What to do: Below are some records; quote exactly the lines from the one that contains "Residues are numbered" through the one that contains "## 2. Heavy F31E + F54M", inclusive, and no others.

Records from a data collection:

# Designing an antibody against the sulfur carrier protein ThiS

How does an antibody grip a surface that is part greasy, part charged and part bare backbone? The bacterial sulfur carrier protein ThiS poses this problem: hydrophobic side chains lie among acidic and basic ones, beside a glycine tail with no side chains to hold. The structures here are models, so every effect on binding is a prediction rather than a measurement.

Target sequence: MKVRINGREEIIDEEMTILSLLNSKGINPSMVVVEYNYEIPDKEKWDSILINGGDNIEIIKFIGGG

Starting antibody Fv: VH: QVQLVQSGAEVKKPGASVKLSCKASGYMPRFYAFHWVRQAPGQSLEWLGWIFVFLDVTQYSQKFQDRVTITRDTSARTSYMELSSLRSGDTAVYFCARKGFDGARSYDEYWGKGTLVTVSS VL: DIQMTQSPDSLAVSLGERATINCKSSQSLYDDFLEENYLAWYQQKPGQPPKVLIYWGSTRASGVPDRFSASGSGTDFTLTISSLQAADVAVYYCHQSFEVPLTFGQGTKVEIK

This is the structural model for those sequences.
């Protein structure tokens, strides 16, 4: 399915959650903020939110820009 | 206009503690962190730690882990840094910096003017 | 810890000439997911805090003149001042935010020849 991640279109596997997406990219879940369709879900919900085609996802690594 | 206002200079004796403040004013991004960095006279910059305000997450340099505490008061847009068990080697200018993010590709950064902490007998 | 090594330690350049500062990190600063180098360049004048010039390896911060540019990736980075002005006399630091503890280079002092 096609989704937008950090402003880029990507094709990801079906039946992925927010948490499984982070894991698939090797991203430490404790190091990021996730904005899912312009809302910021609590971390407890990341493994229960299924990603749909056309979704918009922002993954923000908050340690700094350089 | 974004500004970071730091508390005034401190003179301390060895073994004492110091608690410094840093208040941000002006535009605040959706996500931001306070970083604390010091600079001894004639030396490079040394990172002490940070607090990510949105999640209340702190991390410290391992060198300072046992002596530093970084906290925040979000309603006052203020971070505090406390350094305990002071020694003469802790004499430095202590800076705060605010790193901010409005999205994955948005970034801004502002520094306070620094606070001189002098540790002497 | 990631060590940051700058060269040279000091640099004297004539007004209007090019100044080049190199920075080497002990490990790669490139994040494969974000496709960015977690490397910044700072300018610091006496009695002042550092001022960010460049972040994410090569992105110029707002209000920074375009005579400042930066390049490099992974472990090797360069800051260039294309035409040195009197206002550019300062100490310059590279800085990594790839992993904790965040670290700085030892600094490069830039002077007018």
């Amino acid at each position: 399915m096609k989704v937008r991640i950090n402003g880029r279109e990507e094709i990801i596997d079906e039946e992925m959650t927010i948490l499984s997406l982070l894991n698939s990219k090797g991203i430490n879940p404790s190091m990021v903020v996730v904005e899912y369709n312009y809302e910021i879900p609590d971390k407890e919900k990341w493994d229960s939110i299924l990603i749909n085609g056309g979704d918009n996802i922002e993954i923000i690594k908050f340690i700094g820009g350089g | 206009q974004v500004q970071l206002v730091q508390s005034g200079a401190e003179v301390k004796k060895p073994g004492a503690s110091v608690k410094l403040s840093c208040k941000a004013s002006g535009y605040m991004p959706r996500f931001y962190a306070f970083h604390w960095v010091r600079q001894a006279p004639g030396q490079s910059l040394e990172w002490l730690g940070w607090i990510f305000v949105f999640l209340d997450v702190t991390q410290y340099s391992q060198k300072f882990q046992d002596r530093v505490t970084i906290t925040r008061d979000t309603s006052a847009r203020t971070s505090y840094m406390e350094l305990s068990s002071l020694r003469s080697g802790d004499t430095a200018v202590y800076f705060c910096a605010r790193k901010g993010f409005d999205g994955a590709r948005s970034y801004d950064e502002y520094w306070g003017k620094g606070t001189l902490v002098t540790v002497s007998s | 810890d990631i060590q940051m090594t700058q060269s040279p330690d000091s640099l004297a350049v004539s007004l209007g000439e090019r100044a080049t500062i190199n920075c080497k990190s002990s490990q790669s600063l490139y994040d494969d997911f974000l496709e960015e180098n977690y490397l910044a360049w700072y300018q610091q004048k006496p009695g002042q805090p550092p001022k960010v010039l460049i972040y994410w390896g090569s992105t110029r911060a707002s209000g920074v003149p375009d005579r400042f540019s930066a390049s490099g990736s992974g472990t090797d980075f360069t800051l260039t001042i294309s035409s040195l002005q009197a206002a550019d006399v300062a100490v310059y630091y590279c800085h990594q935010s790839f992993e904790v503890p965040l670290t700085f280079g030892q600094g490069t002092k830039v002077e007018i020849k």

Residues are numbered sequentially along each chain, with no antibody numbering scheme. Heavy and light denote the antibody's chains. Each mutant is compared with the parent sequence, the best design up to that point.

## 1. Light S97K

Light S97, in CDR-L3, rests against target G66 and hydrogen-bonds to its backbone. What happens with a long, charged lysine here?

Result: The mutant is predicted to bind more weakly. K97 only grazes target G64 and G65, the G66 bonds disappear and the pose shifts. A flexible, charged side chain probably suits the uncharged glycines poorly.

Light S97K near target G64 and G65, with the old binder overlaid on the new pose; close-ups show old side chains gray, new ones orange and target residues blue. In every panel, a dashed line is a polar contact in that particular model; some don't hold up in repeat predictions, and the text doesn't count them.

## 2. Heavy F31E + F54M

==

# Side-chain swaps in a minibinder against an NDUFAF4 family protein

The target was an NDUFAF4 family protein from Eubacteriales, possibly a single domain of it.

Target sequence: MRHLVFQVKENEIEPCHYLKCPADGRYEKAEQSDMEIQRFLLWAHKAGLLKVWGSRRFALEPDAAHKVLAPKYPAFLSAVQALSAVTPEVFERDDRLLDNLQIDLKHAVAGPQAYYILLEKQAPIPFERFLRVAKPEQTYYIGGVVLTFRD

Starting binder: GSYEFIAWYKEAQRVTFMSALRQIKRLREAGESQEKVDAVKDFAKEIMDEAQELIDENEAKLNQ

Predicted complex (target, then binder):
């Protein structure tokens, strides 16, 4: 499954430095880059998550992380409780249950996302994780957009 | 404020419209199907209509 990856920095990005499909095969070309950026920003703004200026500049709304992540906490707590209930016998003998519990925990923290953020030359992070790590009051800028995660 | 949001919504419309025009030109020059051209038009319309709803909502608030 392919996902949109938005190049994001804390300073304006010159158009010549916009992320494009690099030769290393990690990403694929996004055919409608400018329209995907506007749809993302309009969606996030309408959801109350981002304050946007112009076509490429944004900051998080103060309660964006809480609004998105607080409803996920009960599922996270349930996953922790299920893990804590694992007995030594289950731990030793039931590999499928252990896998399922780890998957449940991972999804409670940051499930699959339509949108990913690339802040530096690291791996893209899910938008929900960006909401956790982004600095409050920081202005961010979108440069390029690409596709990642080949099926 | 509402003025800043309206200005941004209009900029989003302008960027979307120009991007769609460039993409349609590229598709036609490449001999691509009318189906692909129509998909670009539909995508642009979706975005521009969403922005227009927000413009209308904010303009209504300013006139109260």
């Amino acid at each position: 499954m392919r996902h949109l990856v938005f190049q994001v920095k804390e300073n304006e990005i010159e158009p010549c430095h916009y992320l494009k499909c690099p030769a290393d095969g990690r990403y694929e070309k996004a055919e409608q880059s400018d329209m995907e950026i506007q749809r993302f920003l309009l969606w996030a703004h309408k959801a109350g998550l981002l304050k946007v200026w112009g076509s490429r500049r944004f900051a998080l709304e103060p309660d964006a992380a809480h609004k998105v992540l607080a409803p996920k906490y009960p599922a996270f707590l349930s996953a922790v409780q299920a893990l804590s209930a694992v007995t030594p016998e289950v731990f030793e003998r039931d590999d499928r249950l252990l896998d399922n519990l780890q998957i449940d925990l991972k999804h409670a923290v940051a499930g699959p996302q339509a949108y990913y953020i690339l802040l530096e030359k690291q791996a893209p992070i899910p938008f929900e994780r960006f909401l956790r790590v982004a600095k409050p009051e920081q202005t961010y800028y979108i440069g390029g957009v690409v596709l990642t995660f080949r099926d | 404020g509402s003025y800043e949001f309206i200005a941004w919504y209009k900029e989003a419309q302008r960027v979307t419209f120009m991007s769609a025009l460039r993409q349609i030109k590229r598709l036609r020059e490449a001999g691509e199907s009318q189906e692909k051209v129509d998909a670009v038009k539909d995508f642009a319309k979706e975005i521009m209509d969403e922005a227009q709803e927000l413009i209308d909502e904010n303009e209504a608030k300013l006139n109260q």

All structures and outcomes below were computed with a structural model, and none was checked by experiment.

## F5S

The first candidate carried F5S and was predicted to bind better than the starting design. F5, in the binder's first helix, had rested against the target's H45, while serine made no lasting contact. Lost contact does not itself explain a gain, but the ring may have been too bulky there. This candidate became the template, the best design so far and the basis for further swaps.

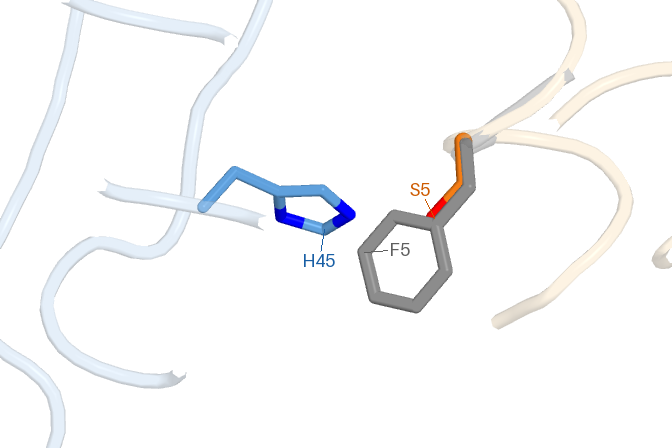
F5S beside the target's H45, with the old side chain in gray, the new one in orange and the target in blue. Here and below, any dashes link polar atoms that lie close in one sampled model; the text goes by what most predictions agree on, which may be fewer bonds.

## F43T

Written solution:
Residues are numbered sequentially along each chain, with no antibody numbering scheme. Heavy and light denote the antibody's chains. Each mutant is compared with the parent sequence, the best design up to that point.

## 1. Light S97K

Light S97, in CDR-L3, rests against target G66 and hydrogen-bonds to its backbone. What happens with a long, charged lysine here?

Result: The mutant is predicted to bind more weakly. K97 only grazes target G64 and G65, the G66 bonds disappear and the pose shifts. A flexible, charged side chain probably suits the uncharged glycines poorly.

Light S97K near target G64 and G65, with the old binder overlaid on the new pose; close-ups show old side chains gray, new ones orange and target residues blue. In every panel, a dashed line is a polar contact in that particular model; some don't hold up in repeat predictions, and the text doesn't count them.

## 2. Heavy F31E + F54M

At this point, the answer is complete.